二是美玲雇用熟人,杀死亨一后强行带走了亚美。
已经没有人再猜想是阿亚在自导自演了。
“对美玲来说,儿子就是棵摇钱树,杀死他得不到任何好处。而且没有确凿的证言表明阿亚遭遇跟踪。阿亚是不是想将罪名嫁祸给早已怀恨在心的婆婆?”
“如果是这样,她为什么要杀丈夫亨一?甚至还要砍断自己的手指?”
“也有可能是丈夫倒戈,重新又站到了母亲那一边。这起谋杀案存在激情杀人的可能性。至于手指,阿亚的亲友说她外表看上去柔弱老实,其实内心非常坚强。婆媳之间的不和与争执到了某个点后,确实有可能做出一些可怕的事情。
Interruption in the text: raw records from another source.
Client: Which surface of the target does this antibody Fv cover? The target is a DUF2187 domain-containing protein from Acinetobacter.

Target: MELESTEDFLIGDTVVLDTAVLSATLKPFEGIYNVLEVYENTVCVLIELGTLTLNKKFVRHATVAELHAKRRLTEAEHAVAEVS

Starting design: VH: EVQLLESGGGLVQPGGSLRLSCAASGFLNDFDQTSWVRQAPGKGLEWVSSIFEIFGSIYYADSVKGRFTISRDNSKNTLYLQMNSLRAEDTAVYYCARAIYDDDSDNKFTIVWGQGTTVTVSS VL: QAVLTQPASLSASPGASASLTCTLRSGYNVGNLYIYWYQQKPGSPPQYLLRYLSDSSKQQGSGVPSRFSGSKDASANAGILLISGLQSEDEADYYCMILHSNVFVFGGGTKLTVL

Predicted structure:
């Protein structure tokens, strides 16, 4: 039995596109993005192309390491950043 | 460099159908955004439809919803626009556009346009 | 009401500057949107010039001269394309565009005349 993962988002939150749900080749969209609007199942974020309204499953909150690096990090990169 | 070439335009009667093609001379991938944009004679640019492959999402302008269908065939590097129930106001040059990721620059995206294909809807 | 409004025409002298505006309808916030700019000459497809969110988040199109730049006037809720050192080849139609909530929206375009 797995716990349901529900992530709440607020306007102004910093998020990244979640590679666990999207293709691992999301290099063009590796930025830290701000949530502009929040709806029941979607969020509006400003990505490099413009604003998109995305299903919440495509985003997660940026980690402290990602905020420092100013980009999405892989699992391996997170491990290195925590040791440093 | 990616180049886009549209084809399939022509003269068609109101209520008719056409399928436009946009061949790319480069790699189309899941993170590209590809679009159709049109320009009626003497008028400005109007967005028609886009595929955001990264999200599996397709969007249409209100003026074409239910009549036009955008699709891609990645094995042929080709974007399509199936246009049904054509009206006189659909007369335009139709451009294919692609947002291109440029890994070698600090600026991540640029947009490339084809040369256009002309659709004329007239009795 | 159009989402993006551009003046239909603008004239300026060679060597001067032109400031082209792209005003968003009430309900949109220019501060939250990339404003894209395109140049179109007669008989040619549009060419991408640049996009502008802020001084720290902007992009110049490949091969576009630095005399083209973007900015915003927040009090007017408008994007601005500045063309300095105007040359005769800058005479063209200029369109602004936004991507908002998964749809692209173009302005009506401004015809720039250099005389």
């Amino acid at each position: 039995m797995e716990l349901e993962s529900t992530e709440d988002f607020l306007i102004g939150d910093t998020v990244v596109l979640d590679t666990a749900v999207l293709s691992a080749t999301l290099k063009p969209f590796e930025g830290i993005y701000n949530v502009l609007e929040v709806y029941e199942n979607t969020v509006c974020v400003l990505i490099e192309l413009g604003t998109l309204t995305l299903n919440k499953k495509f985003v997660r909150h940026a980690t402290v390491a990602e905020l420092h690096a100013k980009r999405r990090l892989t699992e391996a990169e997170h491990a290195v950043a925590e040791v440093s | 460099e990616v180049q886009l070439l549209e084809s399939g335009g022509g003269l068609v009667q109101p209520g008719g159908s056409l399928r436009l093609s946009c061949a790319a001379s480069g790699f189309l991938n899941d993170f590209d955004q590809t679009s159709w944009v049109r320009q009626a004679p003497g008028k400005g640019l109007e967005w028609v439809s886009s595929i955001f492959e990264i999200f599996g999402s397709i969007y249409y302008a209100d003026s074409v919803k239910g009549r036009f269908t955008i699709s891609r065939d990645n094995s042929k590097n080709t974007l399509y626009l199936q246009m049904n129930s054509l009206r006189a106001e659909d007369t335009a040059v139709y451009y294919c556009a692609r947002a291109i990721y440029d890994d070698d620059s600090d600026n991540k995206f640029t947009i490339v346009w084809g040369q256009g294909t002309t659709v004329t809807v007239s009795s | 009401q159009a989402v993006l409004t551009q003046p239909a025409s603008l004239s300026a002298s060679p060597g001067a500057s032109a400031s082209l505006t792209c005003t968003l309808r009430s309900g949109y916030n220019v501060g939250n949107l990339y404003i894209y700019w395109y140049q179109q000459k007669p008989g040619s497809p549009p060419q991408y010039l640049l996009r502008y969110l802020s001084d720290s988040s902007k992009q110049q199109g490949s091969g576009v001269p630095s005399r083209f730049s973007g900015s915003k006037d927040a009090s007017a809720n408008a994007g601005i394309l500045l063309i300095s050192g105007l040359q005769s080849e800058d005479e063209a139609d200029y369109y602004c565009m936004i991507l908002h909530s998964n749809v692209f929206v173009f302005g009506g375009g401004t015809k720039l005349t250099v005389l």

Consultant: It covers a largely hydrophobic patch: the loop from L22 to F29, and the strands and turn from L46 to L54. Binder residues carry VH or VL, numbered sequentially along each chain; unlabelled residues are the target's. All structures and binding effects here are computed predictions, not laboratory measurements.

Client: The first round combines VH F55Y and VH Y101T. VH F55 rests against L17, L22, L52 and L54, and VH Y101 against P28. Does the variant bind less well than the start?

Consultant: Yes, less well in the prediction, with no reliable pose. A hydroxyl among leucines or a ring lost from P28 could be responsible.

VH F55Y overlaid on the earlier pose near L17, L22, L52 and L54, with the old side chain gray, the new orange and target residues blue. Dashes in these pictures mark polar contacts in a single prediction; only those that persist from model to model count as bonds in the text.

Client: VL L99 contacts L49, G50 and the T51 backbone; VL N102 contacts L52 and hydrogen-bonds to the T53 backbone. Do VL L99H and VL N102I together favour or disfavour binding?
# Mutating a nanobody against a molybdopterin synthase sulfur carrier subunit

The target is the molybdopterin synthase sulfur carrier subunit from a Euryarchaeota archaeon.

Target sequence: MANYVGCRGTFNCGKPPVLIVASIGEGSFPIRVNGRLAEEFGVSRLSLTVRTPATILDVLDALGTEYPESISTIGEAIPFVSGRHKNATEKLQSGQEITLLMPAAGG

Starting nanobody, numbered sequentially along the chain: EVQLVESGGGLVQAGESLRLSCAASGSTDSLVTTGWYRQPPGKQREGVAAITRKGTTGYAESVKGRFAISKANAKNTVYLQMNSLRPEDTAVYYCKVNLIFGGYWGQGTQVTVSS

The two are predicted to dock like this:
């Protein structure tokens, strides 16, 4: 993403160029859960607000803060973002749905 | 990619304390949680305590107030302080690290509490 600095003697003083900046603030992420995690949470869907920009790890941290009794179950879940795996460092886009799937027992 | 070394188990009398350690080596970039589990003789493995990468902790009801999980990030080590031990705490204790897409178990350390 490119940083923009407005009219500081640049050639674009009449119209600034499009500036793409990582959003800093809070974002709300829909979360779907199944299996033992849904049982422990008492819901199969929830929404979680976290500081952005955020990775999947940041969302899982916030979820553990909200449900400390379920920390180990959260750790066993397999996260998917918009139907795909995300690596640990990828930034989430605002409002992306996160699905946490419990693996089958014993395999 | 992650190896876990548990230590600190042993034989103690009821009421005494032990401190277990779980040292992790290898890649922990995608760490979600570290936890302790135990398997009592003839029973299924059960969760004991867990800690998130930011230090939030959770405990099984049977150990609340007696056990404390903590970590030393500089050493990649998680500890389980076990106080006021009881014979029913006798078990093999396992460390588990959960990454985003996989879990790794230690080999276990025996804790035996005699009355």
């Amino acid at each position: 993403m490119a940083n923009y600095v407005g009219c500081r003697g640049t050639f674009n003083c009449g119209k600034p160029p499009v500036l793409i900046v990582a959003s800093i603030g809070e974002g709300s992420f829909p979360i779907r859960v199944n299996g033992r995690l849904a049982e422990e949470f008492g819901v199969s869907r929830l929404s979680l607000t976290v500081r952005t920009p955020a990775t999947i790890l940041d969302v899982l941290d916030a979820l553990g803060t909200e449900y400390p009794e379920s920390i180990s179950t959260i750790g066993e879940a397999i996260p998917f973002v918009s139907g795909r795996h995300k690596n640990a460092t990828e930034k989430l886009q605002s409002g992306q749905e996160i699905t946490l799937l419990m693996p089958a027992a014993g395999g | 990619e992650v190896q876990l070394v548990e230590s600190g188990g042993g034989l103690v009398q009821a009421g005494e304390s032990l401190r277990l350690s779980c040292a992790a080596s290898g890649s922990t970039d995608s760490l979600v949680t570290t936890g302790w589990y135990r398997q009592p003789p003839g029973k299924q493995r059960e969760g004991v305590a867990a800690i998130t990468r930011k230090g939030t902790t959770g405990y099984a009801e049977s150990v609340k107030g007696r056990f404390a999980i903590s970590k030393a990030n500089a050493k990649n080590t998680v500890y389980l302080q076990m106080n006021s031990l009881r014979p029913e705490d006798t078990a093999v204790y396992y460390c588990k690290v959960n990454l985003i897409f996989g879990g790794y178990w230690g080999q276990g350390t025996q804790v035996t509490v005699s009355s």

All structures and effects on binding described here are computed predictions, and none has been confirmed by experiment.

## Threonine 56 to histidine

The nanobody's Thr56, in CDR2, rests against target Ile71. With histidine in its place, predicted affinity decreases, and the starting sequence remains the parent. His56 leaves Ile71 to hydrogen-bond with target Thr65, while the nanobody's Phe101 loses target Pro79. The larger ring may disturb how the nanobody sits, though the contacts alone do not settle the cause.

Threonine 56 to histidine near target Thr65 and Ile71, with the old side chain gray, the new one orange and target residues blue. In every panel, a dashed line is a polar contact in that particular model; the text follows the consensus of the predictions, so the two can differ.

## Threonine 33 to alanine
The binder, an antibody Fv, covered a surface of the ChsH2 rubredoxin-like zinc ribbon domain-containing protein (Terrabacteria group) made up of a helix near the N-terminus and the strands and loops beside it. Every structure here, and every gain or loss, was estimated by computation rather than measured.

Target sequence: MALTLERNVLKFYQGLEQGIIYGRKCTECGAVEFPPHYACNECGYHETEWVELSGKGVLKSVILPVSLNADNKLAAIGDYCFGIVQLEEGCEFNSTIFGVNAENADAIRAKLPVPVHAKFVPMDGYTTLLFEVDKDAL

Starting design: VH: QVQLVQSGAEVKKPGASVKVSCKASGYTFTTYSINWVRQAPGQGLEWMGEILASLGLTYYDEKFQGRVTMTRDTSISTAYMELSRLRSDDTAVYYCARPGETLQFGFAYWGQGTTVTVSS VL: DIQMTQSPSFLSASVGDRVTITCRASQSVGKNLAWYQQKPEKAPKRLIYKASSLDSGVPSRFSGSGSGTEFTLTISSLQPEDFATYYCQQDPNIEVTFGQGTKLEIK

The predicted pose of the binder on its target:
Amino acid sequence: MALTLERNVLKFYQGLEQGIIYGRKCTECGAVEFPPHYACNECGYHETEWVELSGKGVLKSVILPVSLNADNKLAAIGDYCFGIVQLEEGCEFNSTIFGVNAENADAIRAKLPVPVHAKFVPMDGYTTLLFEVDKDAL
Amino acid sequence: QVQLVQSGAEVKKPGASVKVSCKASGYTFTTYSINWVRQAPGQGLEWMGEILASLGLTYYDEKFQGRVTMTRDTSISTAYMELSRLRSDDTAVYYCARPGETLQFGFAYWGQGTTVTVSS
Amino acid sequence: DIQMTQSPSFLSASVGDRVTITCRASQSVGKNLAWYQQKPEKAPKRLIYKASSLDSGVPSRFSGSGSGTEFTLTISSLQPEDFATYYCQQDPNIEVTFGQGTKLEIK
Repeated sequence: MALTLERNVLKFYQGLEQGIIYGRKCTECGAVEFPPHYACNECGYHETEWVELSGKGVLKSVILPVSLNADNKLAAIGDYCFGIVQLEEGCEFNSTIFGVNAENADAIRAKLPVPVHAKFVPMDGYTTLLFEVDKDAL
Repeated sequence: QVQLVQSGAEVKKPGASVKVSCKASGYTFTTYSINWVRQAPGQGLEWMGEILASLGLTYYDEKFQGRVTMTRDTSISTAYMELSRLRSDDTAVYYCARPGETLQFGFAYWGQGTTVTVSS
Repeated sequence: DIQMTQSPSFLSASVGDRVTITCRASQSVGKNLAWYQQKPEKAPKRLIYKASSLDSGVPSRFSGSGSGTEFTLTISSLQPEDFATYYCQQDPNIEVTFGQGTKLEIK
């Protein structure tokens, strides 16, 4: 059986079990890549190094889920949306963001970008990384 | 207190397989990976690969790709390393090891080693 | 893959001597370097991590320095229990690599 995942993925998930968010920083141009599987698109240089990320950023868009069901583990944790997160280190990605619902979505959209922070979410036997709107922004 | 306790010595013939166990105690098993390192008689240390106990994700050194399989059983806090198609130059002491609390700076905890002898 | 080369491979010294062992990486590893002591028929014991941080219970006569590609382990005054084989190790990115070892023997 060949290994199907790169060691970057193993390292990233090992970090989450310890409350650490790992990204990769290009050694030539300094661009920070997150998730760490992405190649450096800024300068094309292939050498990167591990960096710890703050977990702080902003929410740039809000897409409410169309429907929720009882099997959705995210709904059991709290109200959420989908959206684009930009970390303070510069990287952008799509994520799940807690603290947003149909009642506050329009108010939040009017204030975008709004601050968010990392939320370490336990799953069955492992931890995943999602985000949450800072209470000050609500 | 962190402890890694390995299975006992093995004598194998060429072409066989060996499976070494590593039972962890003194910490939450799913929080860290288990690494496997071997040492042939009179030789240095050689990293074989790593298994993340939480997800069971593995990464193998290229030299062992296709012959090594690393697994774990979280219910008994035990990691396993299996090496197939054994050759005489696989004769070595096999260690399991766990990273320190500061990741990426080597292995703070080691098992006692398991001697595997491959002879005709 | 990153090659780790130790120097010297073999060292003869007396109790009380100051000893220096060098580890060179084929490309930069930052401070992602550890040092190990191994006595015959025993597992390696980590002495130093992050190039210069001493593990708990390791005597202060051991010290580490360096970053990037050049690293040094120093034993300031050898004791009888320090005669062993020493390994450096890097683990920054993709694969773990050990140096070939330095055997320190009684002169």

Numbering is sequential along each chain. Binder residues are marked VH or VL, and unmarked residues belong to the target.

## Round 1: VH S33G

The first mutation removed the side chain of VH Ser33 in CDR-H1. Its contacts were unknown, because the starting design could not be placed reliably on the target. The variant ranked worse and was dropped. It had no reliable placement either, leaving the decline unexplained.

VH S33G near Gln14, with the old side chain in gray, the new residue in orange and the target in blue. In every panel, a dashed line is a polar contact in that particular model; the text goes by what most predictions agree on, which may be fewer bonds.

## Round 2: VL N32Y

”
这种假设最终被认为“不符实际”而被退回。
另外,在亨一买的保险里,发现了一份将美玲作为受益人的人寿保险,这也成为支持美玲犯下罪行一说的旁证。受益人的保险金额为一千万日元,虽说不至于为了这笔钱就杀了自己的亲生儿子,但真到了穷困潦倒的地步,那笔保险金额确实让人心动。
机动组依然在四周搜寻亚美,巡逻队将搜寻半径往外拓展了十公里。
警察们处处设卡,只要看到藏青色的货车就会当场拦下,拿着亚美的脸部照片和绑架犯的肖像速写一一询问。随后,搜查员们的职责进一步细分,有的搜查员专门负责盯梢美玲,有的重新梳理亚美的人际关系,有的则负责追踪金钱的流向。
佐坂和北野谷继续追踪和鸨矢夫妻有关系的人。
北野谷打开一张亚美亲友提供的清单。“这张婚宴邀请函名单很有用。”他嘴里念叨着。
“喂,我说‘破案迷’,下一个去听听这位关谷老师的话,他是亨一这边的宾客里唯一的老师。估计亨一会对恩师说过什么。”